### YOUR GOAL
Copy word for word the lines from the start of the records through the line that contains "structure tokens, strides", both included.

────────────────

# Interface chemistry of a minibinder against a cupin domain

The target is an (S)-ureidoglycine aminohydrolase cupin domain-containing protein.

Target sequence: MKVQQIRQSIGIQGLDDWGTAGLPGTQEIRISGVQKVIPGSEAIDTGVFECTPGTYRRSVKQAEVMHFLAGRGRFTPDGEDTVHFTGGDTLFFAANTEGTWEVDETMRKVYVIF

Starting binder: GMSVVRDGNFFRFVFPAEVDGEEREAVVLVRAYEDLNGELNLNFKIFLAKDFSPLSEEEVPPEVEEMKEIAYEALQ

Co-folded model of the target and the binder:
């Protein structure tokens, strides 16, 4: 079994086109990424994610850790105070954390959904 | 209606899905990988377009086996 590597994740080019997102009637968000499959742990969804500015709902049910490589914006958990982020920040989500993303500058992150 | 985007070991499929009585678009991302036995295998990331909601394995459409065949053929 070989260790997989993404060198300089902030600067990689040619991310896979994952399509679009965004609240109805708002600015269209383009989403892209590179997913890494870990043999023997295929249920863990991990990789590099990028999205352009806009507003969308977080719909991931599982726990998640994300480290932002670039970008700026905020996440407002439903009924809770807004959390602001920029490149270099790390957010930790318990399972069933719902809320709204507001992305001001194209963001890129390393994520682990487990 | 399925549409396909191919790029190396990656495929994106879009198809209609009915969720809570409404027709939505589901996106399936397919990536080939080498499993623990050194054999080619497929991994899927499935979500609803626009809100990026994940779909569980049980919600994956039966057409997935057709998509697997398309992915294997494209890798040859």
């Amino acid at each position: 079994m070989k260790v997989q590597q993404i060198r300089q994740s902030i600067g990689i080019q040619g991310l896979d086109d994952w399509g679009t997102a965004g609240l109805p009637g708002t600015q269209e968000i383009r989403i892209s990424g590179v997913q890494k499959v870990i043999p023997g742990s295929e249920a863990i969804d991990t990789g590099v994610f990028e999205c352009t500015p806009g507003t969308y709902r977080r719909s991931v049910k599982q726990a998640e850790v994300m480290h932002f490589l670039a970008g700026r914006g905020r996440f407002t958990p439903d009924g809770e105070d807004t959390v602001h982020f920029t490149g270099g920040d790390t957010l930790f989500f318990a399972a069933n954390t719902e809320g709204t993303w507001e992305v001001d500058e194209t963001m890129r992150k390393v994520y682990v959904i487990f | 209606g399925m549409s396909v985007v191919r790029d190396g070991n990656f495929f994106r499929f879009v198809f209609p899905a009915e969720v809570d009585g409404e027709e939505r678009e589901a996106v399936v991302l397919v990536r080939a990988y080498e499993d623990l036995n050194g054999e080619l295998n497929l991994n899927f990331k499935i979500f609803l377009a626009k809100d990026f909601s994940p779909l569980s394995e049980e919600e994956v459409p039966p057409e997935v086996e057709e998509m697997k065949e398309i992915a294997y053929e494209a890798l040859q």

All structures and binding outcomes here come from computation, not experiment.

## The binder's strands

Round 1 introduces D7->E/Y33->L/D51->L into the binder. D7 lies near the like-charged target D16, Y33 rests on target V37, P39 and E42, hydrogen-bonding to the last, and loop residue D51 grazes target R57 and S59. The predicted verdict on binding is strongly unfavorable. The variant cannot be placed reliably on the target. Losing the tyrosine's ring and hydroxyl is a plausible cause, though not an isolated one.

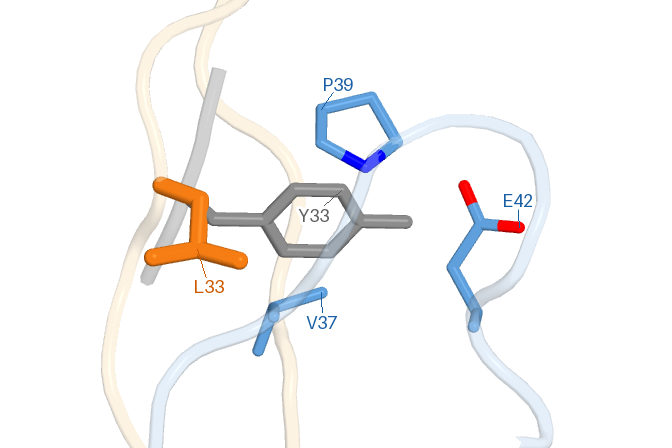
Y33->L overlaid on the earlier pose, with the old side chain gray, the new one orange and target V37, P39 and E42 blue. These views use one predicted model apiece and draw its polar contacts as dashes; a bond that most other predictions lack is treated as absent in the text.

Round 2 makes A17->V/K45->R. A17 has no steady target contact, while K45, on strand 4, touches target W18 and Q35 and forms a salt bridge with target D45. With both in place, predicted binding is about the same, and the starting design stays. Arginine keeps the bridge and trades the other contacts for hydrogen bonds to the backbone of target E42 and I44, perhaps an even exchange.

────────────────

### FINAL ANSWER
# Interface chemistry of a minibinder against a cupin domain

The target is an (S)-ureidoglycine aminohydrolase cupin domain-containing protein.

Target sequence: MKVQQIRQSIGIQGLDDWGTAGLPGTQEIRISGVQKVIPGSEAIDTGVFECTPGTYRRSVKQAEVMHFLAGRGRFTPDGEDTVHFTGGDTLFFAANTEGTWEVDETMRKVYVIF

Starting binder: GMSVVRDGNFFRFVFPAEVDGEEREAVVLVRAYEDLNGELNLNFKIFLAKDFSPLSEEEVPPEVEEMKEIAYEALQ

Co-folded model of the target and the binder:
């Protein structure tokens, strides 16, 4: 079994086109990424994610850790105070954390959904 | 209606899905990988377009086996 590597994740080019997102009637968000499959742990969804500015709902049910490589914006958990982020920040989500993303500058992150 | 985007070991499929009585678009991302036995295998990331909601394995459409065949053929 070989260790997989993404060198300089902030600067990689040619991310896979994952399509679009965004609240109805708002600015269209383009989403892209590179997913890494870990043999023997295929249920863990991990990789590099990028999205352009806009507003969308977080719909991931599982726990998640994300480290932002670039970008700026905020996440407002439903009924809770807004959390602001920029490149270099790390957010930790318990399972069933719902809320709204507001992305001001194209963001890129390393994520682990487990 | 399925549409396909191919790029190396990656495929994106879009198809209609009915969720809570409404027709939505589901996106399936397919990536080939080498499993623990050194054999080619497929991994899927499935979500609803626009809100990026994940779909569980049980919600994956039966057409997935057709998509697997398309992915294997494209890798040859």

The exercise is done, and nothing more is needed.